(Data records)
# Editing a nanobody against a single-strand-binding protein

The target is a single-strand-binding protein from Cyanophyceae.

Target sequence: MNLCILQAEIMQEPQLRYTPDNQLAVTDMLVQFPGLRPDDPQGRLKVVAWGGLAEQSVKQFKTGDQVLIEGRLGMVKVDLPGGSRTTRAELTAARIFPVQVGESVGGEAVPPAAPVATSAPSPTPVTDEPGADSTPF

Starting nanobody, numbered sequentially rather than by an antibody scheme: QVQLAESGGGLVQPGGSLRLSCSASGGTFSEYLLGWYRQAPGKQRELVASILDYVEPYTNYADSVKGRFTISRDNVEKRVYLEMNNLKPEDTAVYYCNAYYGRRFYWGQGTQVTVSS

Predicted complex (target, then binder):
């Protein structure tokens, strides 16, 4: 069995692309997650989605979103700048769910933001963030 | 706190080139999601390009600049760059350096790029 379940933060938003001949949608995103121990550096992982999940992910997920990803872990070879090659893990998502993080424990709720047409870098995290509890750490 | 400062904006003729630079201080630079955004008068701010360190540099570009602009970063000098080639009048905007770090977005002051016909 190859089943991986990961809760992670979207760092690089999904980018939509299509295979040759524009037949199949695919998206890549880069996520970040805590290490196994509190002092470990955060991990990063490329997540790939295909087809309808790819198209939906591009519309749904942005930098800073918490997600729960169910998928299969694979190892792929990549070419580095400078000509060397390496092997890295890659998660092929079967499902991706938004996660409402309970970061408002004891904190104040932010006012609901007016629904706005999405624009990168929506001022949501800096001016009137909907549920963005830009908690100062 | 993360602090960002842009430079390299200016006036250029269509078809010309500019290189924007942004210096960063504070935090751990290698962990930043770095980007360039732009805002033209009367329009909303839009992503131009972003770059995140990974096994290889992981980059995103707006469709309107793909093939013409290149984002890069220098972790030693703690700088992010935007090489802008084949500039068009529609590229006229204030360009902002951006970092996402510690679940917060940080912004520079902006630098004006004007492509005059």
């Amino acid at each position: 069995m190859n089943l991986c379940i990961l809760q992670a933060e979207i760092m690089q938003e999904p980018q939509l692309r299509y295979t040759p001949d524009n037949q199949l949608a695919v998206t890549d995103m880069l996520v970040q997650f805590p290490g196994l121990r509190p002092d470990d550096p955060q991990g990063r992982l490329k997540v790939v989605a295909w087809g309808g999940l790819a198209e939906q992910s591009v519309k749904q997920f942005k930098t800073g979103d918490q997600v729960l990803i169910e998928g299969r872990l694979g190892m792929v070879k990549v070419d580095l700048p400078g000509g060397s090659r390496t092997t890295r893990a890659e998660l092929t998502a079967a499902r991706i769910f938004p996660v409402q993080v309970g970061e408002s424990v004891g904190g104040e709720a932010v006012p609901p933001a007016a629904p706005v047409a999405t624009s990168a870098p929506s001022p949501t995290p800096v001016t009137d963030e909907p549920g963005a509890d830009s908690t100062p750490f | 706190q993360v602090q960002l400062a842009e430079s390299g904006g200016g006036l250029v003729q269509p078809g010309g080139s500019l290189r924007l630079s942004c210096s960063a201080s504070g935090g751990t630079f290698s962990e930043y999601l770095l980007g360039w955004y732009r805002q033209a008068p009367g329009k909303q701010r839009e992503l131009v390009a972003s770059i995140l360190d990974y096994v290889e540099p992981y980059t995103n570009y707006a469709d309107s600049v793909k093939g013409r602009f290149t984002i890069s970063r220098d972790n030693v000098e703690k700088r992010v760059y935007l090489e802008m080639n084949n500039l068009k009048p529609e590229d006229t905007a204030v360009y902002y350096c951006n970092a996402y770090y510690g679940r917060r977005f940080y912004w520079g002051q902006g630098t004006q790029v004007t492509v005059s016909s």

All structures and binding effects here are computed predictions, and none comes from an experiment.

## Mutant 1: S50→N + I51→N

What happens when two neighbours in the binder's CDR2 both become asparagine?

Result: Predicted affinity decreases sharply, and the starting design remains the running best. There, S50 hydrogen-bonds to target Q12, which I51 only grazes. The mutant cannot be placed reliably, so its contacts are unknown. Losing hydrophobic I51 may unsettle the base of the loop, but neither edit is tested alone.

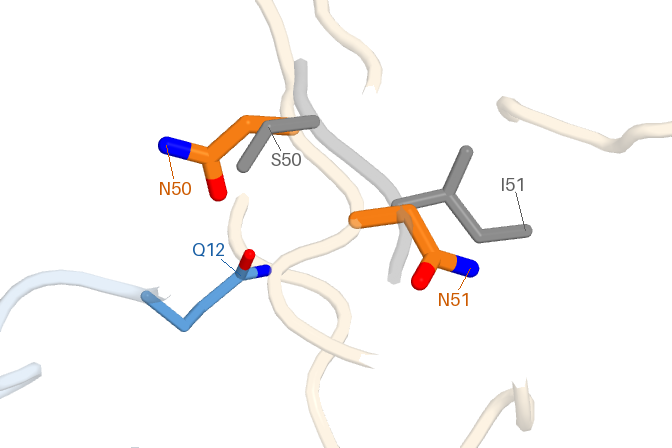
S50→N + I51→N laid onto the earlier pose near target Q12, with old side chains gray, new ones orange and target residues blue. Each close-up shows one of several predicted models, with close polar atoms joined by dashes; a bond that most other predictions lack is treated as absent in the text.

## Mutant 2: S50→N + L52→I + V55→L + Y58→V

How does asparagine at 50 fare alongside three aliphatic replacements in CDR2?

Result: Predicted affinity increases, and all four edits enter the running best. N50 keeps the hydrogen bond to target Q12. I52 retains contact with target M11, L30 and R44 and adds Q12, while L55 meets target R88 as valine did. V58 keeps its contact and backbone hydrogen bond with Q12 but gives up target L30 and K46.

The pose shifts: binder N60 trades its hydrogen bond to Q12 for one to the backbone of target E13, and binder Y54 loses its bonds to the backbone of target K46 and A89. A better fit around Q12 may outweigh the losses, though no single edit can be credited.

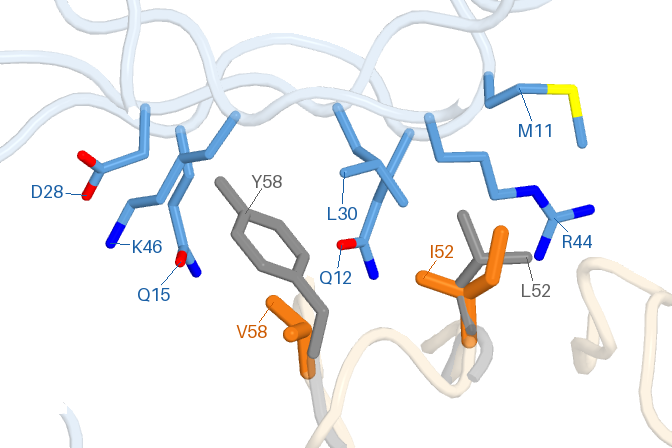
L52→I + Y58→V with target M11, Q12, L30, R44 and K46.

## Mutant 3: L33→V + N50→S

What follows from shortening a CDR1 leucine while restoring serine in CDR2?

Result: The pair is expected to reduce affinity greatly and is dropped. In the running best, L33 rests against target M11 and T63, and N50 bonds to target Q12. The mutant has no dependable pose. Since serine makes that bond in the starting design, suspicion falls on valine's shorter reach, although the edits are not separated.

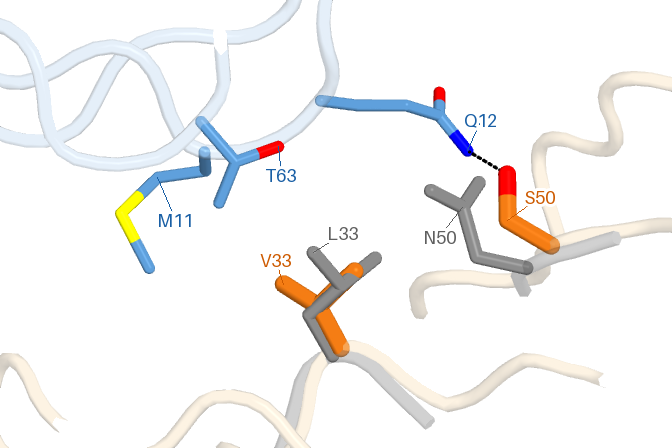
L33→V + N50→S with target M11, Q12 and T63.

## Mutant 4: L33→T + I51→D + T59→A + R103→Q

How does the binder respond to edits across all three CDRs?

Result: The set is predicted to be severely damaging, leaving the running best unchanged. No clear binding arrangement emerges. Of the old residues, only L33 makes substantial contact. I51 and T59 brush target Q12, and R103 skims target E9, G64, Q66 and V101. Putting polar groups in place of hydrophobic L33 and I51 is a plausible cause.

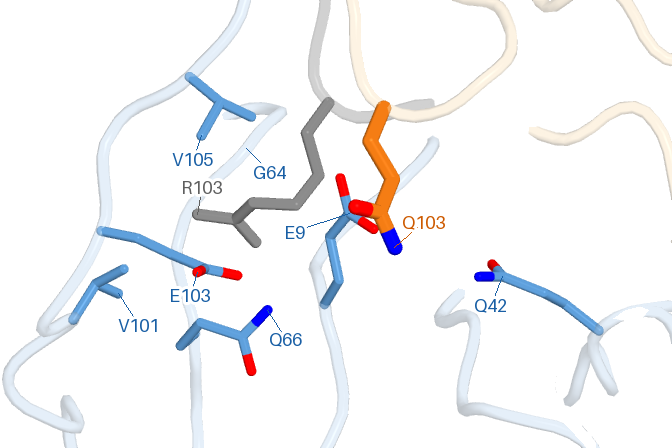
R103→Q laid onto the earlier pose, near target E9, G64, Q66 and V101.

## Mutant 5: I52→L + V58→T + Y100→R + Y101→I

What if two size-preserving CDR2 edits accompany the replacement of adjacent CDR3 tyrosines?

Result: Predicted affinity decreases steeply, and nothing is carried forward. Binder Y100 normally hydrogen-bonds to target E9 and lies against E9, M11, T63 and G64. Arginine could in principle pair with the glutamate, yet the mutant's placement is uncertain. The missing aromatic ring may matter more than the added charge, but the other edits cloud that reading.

- **Task goal**
Scan the entries for lines holding the string "near", then copy every one of them.

- **Answer below**
S50→N + I51→N laid onto the earlier pose near target Q12, with old side chains gray, new ones orange and target residues blue. Each close-up shows one of several predicted models, with close polar atoms joined by dashes; a bond that most other predictions lack is treated as absent in the text.
R103→Q laid onto the earlier pose, near target E9, G64, Q66 and V101.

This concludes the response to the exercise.